*** SOURCE INFORMATION ***

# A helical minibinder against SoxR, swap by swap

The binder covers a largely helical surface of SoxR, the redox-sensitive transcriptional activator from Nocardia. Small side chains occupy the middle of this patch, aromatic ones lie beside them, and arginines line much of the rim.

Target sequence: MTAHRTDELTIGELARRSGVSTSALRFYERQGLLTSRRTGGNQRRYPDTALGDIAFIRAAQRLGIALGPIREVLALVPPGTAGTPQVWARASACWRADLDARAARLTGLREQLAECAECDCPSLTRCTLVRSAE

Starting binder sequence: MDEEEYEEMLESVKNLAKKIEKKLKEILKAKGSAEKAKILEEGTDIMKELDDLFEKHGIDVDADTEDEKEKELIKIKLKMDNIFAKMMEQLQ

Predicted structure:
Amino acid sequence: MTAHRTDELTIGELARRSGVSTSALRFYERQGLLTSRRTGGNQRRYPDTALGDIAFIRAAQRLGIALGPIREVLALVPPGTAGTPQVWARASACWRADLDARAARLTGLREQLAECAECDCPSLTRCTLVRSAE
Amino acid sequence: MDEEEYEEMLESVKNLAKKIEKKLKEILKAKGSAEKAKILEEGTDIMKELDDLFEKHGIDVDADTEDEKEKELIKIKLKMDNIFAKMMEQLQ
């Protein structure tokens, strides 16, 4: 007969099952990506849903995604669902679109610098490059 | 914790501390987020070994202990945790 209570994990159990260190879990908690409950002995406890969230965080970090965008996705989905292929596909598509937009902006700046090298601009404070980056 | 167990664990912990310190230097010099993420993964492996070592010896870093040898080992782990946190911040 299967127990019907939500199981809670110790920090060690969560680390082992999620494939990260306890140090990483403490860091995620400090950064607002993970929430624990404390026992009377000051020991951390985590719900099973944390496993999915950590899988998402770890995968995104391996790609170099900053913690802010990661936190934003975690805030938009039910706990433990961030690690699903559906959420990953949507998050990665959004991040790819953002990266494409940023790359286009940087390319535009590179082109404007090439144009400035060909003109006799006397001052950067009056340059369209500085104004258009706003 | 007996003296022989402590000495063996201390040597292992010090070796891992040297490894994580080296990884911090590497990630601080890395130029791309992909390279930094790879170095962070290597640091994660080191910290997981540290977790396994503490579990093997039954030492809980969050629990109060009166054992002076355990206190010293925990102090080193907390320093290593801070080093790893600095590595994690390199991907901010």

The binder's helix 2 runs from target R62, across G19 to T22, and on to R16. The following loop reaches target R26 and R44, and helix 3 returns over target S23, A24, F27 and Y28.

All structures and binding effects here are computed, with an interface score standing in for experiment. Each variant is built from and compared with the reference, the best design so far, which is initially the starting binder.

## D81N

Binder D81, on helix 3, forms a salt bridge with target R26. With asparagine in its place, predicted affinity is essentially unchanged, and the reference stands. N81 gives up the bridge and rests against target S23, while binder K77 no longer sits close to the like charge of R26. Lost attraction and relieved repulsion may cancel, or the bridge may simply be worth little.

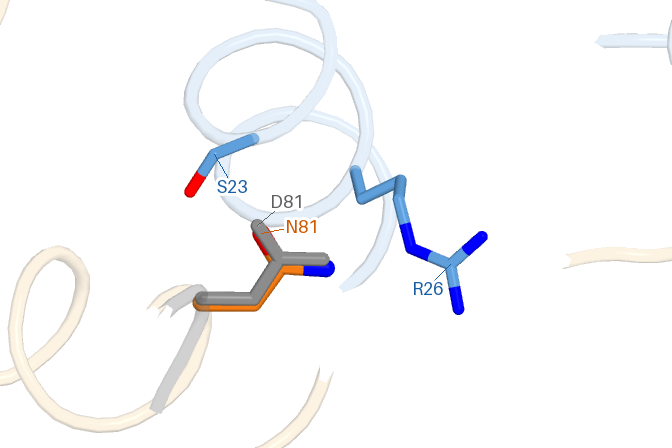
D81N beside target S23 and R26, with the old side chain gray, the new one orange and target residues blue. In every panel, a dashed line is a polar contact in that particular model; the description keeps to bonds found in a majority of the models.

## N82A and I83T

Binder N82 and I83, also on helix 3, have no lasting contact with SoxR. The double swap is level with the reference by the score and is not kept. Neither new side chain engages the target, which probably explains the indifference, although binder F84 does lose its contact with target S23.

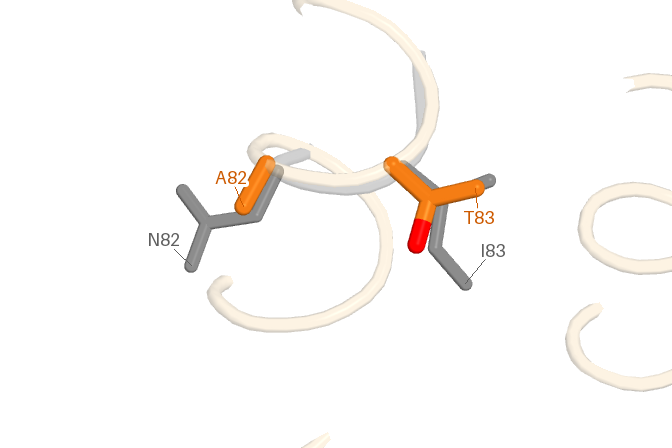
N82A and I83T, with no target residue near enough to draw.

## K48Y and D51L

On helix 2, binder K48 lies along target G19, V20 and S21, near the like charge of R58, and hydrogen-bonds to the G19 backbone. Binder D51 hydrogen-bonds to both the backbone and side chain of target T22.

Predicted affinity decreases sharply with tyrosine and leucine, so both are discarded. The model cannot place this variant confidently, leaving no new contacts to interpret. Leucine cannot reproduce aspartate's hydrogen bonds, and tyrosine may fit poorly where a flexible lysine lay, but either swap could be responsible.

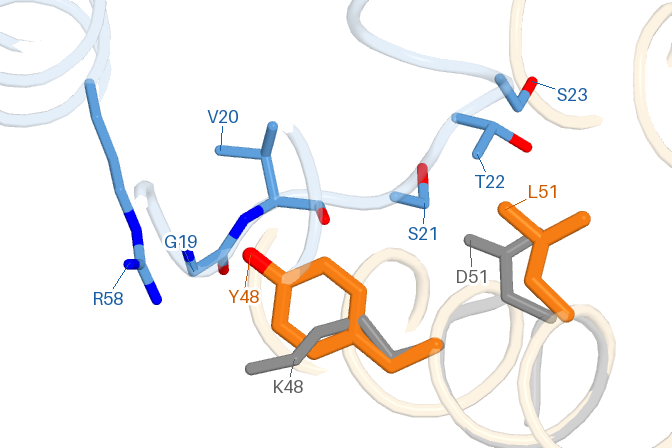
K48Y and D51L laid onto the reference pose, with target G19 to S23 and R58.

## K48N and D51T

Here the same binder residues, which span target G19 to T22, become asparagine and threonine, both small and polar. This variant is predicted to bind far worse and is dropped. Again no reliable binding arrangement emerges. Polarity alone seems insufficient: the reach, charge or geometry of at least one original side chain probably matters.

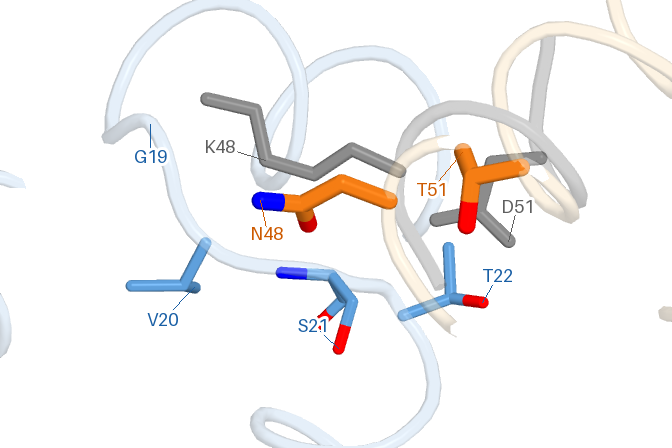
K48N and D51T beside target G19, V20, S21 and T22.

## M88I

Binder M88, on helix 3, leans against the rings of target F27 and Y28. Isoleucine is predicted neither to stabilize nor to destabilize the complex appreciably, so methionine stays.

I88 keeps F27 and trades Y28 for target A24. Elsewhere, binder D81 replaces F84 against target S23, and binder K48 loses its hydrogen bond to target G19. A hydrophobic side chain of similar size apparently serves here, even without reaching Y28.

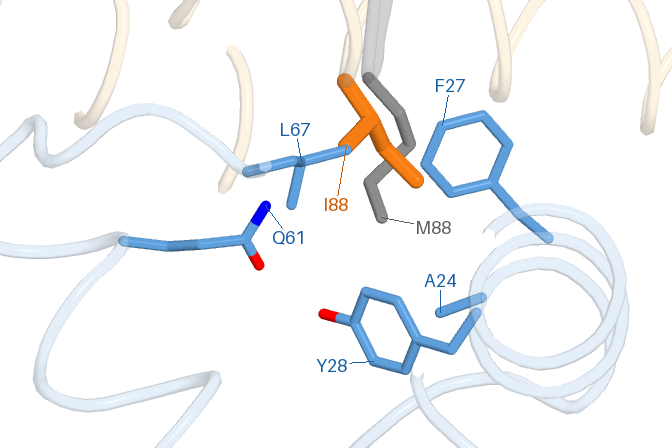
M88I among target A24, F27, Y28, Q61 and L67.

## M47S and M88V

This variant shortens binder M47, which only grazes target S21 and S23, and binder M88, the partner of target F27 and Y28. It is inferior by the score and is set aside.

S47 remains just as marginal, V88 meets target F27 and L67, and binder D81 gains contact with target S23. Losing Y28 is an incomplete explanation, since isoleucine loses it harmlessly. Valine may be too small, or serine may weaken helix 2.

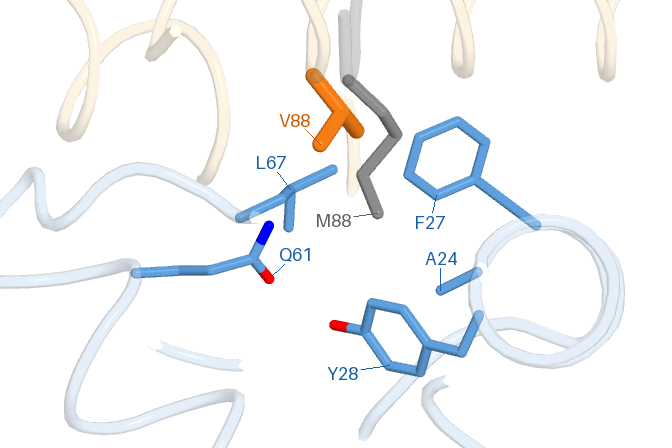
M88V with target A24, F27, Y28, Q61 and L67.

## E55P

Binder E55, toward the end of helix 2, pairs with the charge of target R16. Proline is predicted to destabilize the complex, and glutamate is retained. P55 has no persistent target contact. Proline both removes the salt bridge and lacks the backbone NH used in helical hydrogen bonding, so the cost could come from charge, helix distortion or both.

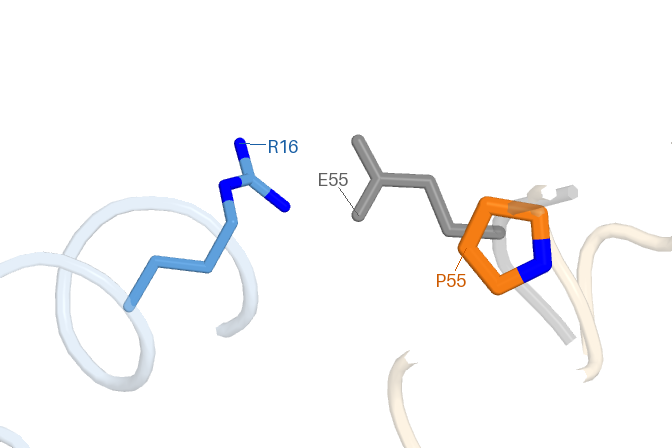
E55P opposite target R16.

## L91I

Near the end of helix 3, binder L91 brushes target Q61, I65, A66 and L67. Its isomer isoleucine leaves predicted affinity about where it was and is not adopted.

*** End of SOURCE INFORMATION ***

→ WORK INSTRUCTION:
Transcribe every entry above exactly. Omit all pictures.

→ YOUR RESPONSE:
# A helical minibinder against SoxR, swap by swap

The binder covers a largely helical surface of SoxR, the redox-sensitive transcriptional activator from Nocardia. Small side chains occupy the middle of this patch, aromatic ones lie beside them, and arginines line much of the rim.

Target sequence: MTAHRTDELTIGELARRSGVSTSALRFYERQGLLTSRRTGGNQRRYPDTALGDIAFIRAAQRLGIALGPIREVLALVPPGTAGTPQVWARASACWRADLDARAARLTGLREQLAECAECDCPSLTRCTLVRSAE

Starting binder sequence: MDEEEYEEMLESVKNLAKKIEKKLKEILKAKGSAEKAKILEEGTDIMKELDDLFEKHGIDVDADTEDEKEKELIKIKLKMDNIFAKMMEQLQ

Predicted structure:
Amino acid sequence: MTAHRTDELTIGELARRSGVSTSALRFYERQGLLTSRRTGGNQRRYPDTALGDIAFIRAAQRLGIALGPIREVLALVPPGTAGTPQVWARASACWRADLDARAARLTGLREQLAECAECDCPSLTRCTLVRSAE
Amino acid sequence: MDEEEYEEMLESVKNLAKKIEKKLKEILKAKGSAEKAKILEEGTDIMKELDDLFEKHGIDVDADTEDEKEKELIKIKLKMDNIFAKMMEQLQ
């Protein structure tokens, strides 16, 4: 007969099952990506849903995604669902679109610098490059 | 914790501390987020070994202990945790 209570994990159990260190879990908690409950002995406890969230965080970090965008996705989905292929596909598509937009902006700046090298601009404070980056 | 167990664990912990310190230097010099993420993964492996070592010896870093040898080992782990946190911040 299967127990019907939500199981809670110790920090060690969560680390082992999620494939990260306890140090990483403490860091995620400090950064607002993970929430624990404390026992009377000051020991951390985590719900099973944390496993999915950590899988998402770890995968995104391996790609170099900053913690802010990661936190934003975690805030938009039910706990433990961030690690699903559906959420990953949507998050990665959004991040790819953002990266494409940023790359286009940087390319535009590179082109404007090439144009400035060909003109006799006397001052950067009056340059369209500085104004258009706003 | 007996003296022989402590000495063996201390040597292992010090070796891992040297490894994580080296990884911090590497990630601080890395130029791309992909390279930094790879170095962070290597640091994660080191910290997981540290977790396994503490579990093997039954030492809980969050629990109060009166054992002076355990206190010293925990102090080193907390320093290593801070080093790893600095590595994690390199991907901010």

The binder's helix 2 runs from target R62, across G19 to T22, and on to R16. The following loop reaches target R26 and R44, and helix 3 returns over target S23, A24, F27 and Y28.

All structures and binding effects here are computed, with an interface score standing in for experiment. Each variant is built from and compared with the reference, the best design so far, which is initially the starting binder.

## D81N

Binder D81, on helix 3, forms a salt bridge with target R26. With asparagine in its place, predicted affinity is essentially unchanged, and the reference stands. N81 gives up the bridge and rests against target S23, while binder K77 no longer sits close to the like charge of R26. Lost attraction and relieved repulsion may cancel, or the bridge may simply be worth little.

D81N beside target S23 and R26, with the old side chain gray, the new one orange and target residues blue. In every panel, a dashed line is a polar contact in that particular model; the description keeps to bonds found in a majority of the models.

## N82A and I83T

Binder N82 and I83, also on helix 3, have no lasting contact with SoxR. The double swap is level with the reference by the score and is not kept. Neither new side chain engages the target, which probably explains the indifference, although binder F84 does lose its contact with target S23.

N82A and I83T, with no target residue near enough to draw.

## K48Y and D51L

On helix 2, binder K48 lies along target G19, V20 and S21, near the like charge of R58, and hydrogen-bonds to the G19 backbone. Binder D51 hydrogen-bonds to both the backbone and side chain of target T22.

Predicted affinity decreases sharply with tyrosine and leucine, so both are discarded. The model cannot place this variant confidently, leaving no new contacts to interpret. Leucine cannot reproduce aspartate's hydrogen bonds, and tyrosine may fit poorly where a flexible lysine lay, but either swap could be responsible.

K48Y and D51L laid onto the reference pose, with target G19 to S23 and R58.

## K48N and D51T

Here the same binder residues, which span target G19 to T22, become asparagine and threonine, both small and polar. This variant is predicted to bind far worse and is dropped. Again no reliable binding arrangement emerges. Polarity alone seems insufficient: the reach, charge or geometry of at least one original side chain probably matters.

K48N and D51T beside target G19, V20, S21 and T22.

## M88I

Binder M88, on helix 3, leans against the rings of target F27 and Y28. Isoleucine is predicted neither to stabilize nor to destabilize the complex appreciably, so methionine stays.

I88 keeps F27 and trades Y28 for target A24. Elsewhere, binder D81 replaces F84 against target S23, and binder K48 loses its hydrogen bond to target G19. A hydrophobic side chain of similar size apparently serves here, even without reaching Y28.

M88I among target A24, F27, Y28, Q61 and L67.

## M47S and M88V

This variant shortens binder M47, which only grazes target S21 and S23, and binder M88, the partner of target F27 and Y28. It is inferior by the score and is set aside.

S47 remains just as marginal, V88 meets target F27 and L67, and binder D81 gains contact with target S23. Losing Y28 is an incomplete explanation, since isoleucine loses it harmlessly. Valine may be too small, or serine may weaken helix 2.

M88V with target A24, F27, Y28, Q61 and L67.

## E55P

Binder E55, toward the end of helix 2, pairs with the charge of target R16. Proline is predicted to destabilize the complex, and glutamate is retained. P55 has no persistent target contact. Proline both removes the salt bridge and lacks the backbone NH used in helical hydrogen bonding, so the cost could come from charge, helix distortion or both.

E55P opposite target R16.

## L91I

Near the end of helix 3, binder L91 brushes target Q61, I65, A66 and L67. Its isomer isoleucine leaves predicted affinity about where it was and is not adopted.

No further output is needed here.